WHAT TO WORK ON: List every line below containing "helical".

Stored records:
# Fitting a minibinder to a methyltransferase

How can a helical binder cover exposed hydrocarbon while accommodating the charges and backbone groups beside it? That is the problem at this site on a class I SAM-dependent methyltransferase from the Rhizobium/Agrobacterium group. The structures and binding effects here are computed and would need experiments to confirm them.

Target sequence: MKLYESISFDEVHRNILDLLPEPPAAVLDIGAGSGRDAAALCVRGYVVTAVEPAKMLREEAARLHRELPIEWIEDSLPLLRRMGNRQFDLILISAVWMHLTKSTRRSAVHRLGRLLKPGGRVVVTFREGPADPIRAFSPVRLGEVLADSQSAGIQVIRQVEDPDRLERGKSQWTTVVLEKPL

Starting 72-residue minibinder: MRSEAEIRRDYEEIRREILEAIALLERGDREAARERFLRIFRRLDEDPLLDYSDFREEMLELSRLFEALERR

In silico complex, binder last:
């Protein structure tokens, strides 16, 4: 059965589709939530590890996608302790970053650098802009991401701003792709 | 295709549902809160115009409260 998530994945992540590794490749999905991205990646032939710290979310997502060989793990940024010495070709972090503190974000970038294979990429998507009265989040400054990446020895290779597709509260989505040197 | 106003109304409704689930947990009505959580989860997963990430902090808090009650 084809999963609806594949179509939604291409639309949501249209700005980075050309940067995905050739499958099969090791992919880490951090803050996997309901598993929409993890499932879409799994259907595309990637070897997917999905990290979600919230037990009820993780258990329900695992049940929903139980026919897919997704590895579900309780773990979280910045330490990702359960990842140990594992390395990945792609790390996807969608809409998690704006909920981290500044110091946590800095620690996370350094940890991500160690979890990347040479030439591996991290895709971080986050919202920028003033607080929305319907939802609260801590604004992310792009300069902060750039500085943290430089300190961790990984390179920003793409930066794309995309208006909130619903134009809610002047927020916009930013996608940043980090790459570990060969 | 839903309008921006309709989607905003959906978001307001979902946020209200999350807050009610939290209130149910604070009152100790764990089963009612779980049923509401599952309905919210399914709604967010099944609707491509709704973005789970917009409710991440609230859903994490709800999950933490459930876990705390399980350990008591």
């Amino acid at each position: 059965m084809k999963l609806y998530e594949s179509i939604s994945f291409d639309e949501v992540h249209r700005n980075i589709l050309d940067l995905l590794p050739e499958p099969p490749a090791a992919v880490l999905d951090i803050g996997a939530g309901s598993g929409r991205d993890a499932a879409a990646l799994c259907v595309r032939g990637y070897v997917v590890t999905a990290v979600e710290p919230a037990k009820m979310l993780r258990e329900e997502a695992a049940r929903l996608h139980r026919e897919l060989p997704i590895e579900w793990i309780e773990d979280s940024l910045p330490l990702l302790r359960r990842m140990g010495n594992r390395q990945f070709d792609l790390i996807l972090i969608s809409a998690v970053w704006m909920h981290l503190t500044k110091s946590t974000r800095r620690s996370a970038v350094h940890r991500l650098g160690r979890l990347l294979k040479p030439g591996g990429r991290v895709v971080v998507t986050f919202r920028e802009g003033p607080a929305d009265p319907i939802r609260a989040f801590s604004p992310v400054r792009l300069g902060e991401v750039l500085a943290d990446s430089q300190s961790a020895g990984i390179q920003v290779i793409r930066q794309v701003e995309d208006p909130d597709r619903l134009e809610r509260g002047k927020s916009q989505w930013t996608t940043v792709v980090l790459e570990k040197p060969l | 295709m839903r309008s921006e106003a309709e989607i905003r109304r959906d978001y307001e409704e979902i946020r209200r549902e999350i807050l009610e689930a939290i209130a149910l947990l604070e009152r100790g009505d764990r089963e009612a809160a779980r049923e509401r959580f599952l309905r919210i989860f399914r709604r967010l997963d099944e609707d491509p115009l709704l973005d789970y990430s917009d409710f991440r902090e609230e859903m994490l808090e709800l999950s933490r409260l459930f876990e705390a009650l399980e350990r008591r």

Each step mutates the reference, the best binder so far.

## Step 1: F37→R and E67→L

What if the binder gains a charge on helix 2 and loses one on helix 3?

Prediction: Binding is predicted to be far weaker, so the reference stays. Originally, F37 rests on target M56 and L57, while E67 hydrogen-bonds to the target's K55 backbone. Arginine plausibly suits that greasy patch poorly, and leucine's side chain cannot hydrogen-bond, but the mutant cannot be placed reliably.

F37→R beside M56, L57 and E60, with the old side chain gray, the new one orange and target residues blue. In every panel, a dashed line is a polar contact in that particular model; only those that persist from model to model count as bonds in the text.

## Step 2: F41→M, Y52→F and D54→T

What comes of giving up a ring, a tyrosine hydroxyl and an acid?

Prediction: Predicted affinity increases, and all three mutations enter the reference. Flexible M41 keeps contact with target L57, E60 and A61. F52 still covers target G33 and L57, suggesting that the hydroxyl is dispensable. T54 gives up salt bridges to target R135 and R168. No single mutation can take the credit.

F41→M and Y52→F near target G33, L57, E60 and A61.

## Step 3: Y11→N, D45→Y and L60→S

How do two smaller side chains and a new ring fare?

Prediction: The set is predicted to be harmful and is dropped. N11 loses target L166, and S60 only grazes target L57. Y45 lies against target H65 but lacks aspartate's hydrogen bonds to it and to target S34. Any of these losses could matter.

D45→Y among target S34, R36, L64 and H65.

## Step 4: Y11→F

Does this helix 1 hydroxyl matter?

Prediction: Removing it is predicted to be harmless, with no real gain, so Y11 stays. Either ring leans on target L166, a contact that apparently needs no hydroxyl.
* * *
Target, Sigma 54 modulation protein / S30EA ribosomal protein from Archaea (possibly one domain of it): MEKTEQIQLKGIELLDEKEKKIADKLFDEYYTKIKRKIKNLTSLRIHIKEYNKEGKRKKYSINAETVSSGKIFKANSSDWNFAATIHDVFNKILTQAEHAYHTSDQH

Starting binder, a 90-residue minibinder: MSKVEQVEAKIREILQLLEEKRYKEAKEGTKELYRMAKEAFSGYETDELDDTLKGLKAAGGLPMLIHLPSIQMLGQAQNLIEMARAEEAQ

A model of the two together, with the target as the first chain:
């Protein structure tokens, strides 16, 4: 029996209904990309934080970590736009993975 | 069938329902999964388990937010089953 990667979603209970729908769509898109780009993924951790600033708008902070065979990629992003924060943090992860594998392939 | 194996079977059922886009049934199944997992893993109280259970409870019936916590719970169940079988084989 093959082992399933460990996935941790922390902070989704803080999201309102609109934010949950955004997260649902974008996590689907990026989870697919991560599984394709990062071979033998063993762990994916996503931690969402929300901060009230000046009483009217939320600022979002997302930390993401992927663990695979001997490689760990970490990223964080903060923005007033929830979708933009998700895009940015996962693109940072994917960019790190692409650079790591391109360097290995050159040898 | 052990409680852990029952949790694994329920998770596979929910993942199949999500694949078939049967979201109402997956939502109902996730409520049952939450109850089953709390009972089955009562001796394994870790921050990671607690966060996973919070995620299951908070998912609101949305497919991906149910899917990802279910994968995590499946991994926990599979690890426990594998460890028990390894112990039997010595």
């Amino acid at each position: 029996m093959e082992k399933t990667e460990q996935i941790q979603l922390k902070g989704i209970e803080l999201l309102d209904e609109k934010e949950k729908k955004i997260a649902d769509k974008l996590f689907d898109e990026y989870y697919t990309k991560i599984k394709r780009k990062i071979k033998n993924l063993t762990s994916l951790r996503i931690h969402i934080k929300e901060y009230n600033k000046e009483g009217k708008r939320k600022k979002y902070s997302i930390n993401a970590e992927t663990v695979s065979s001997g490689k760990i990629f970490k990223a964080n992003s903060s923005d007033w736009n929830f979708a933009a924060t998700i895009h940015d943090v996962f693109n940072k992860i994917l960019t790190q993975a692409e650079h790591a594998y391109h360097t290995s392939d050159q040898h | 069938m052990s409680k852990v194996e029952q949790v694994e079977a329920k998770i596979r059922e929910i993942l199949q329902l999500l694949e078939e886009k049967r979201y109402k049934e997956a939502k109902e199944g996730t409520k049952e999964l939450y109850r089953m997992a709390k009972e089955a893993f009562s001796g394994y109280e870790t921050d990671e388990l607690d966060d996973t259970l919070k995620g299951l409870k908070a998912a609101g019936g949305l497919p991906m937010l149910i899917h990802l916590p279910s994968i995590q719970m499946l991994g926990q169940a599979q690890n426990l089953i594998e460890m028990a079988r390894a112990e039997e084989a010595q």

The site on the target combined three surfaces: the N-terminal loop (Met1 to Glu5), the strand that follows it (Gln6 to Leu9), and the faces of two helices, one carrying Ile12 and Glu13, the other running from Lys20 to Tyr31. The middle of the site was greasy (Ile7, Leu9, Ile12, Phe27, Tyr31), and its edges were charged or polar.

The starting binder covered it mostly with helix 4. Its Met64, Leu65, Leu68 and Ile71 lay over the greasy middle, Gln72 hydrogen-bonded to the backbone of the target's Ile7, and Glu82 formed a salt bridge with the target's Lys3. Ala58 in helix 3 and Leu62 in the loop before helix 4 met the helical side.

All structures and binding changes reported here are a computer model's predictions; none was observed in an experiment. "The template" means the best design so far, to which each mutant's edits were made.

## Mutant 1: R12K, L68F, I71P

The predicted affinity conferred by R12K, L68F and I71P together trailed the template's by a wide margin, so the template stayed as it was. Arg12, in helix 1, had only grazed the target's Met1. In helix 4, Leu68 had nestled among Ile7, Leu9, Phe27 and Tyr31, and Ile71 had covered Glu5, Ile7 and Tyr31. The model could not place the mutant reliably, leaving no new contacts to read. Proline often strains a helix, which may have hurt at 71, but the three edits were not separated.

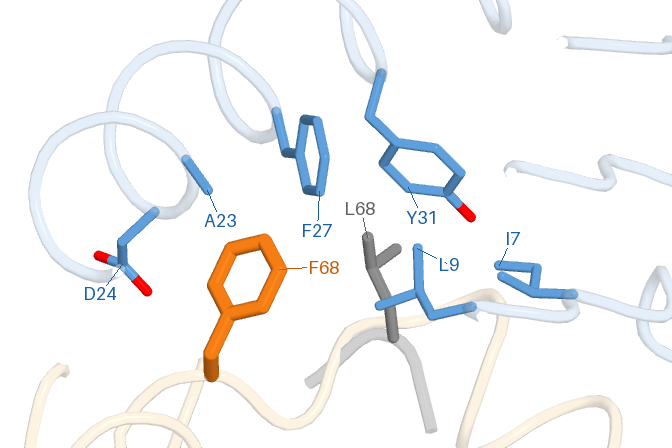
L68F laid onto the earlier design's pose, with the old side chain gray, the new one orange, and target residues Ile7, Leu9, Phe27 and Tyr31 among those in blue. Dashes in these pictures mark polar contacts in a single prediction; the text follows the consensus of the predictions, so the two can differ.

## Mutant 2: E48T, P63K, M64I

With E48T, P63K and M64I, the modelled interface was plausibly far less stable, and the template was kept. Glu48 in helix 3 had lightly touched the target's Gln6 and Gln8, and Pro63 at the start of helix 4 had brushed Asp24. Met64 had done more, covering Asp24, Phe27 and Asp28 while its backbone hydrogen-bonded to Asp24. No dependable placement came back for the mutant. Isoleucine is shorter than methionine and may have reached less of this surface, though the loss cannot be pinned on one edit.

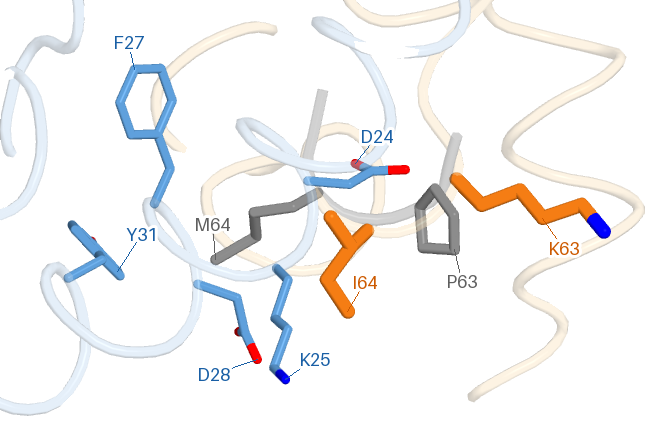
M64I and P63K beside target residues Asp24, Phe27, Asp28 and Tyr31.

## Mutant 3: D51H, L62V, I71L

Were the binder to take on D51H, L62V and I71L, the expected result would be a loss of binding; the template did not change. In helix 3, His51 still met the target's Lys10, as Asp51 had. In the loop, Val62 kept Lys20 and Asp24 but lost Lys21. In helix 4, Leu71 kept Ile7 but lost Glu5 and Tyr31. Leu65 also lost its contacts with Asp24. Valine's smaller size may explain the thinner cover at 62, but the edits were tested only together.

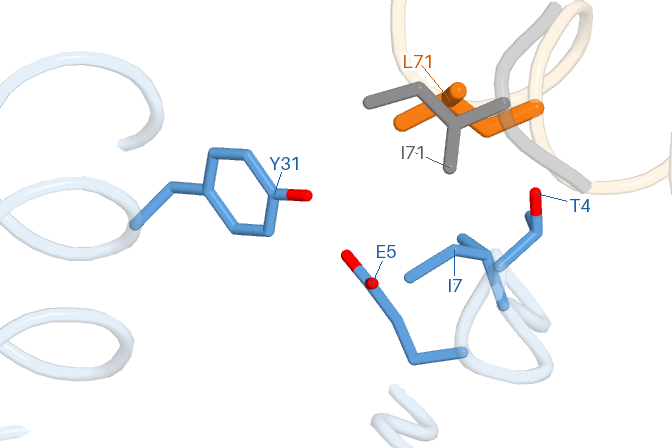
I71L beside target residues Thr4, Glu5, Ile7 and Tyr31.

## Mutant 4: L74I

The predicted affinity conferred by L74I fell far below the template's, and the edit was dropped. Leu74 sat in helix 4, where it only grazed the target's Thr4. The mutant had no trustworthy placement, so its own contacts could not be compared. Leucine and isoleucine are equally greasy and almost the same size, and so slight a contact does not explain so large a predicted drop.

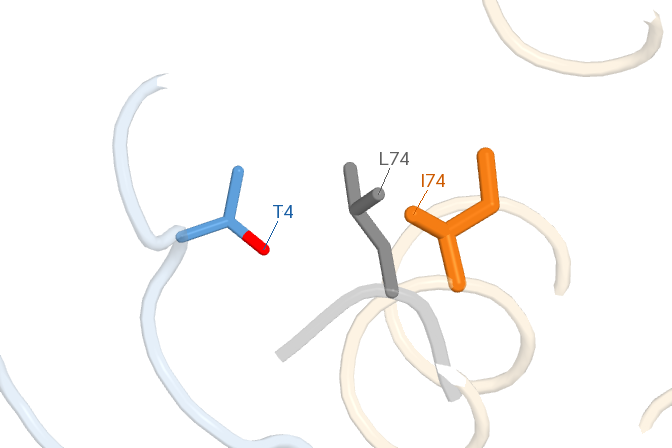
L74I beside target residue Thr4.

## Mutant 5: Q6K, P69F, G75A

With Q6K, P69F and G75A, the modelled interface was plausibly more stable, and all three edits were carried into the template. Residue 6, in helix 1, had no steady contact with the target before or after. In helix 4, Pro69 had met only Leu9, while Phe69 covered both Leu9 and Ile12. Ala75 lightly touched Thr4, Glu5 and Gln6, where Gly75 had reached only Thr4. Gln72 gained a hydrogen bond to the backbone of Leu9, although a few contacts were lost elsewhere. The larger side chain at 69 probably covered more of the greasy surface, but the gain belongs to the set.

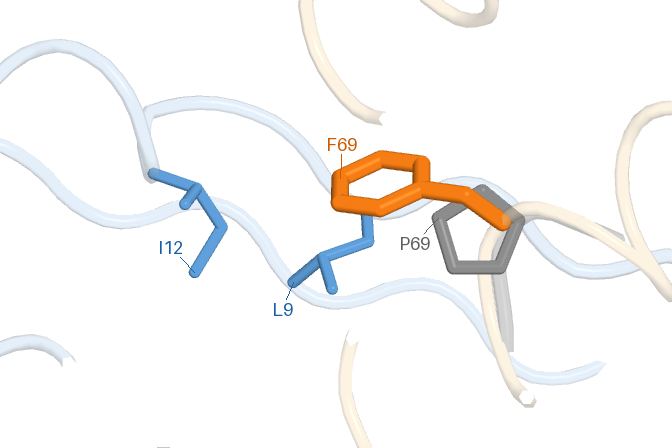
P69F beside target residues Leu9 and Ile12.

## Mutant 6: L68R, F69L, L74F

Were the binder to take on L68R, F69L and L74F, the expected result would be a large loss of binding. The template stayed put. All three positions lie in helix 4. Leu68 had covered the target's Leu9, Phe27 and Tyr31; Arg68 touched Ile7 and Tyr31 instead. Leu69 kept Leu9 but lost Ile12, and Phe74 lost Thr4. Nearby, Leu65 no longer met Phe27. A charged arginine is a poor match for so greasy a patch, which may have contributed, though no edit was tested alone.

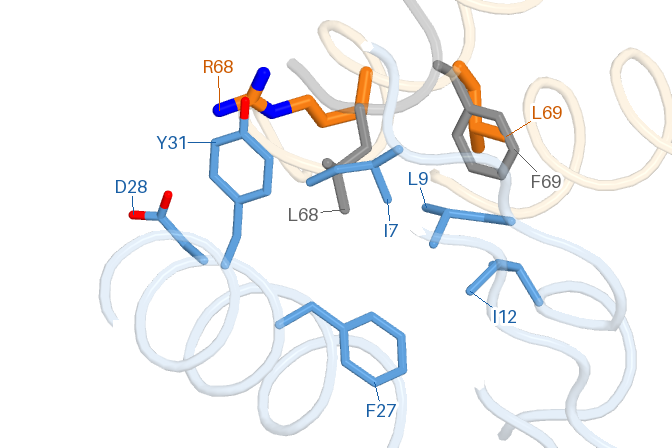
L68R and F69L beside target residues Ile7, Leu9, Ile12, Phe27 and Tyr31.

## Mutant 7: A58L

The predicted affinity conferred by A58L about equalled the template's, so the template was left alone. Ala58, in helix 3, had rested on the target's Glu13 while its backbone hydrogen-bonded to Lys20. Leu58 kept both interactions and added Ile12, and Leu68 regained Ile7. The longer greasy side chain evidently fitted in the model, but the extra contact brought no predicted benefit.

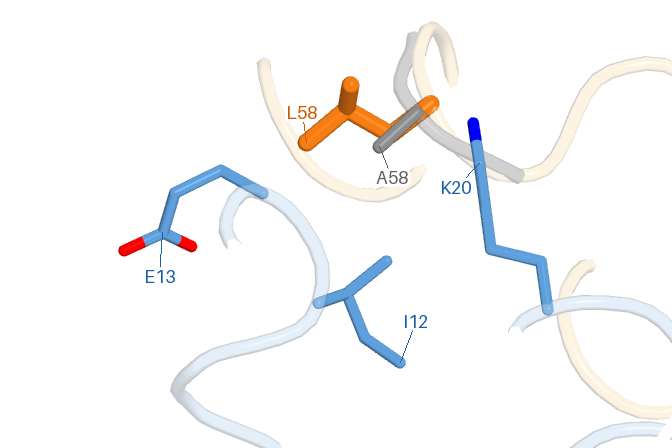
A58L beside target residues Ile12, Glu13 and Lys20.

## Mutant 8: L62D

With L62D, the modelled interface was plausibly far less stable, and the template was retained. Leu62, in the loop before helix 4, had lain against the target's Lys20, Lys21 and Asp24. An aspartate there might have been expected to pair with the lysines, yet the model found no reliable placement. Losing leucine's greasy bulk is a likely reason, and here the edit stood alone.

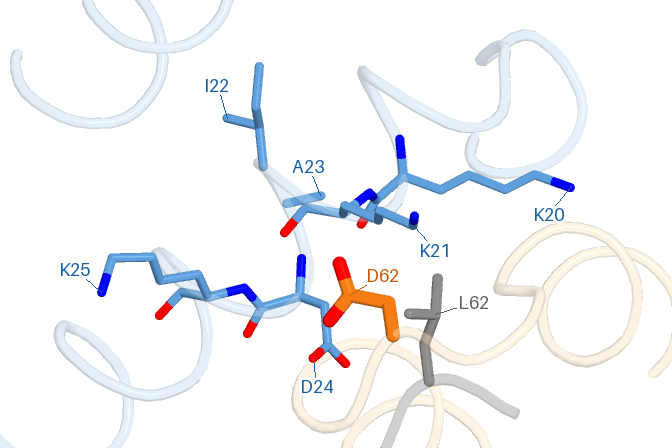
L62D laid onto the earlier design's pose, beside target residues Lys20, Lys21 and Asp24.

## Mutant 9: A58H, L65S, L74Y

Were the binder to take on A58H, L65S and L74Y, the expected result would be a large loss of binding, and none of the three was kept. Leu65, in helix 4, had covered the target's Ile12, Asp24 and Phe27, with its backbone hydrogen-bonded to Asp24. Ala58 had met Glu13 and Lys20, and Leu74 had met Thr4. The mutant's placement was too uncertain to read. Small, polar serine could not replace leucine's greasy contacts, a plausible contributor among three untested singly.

OUTPUT BELOW:
How can a helical binder cover exposed hydrocarbon while accommodating the charges and backbone groups beside it? That is the problem at this site on a class I SAM-dependent methyltransferase from the Rhizobium/Agrobacterium group. The structures and binding effects here are computed and would need experiments to confirm them.
The starting binder covered it mostly with helix 4. Its Met64, Leu65, Leu68 and Ile71 lay over the greasy middle, Gln72 hydrogen-bonded to the backbone of the target's Ile7, and Glu82 formed a salt bridge with the target's Lys3. Ala58 in helix 3 and Leu62 in the loop before helix 4 met the helical side.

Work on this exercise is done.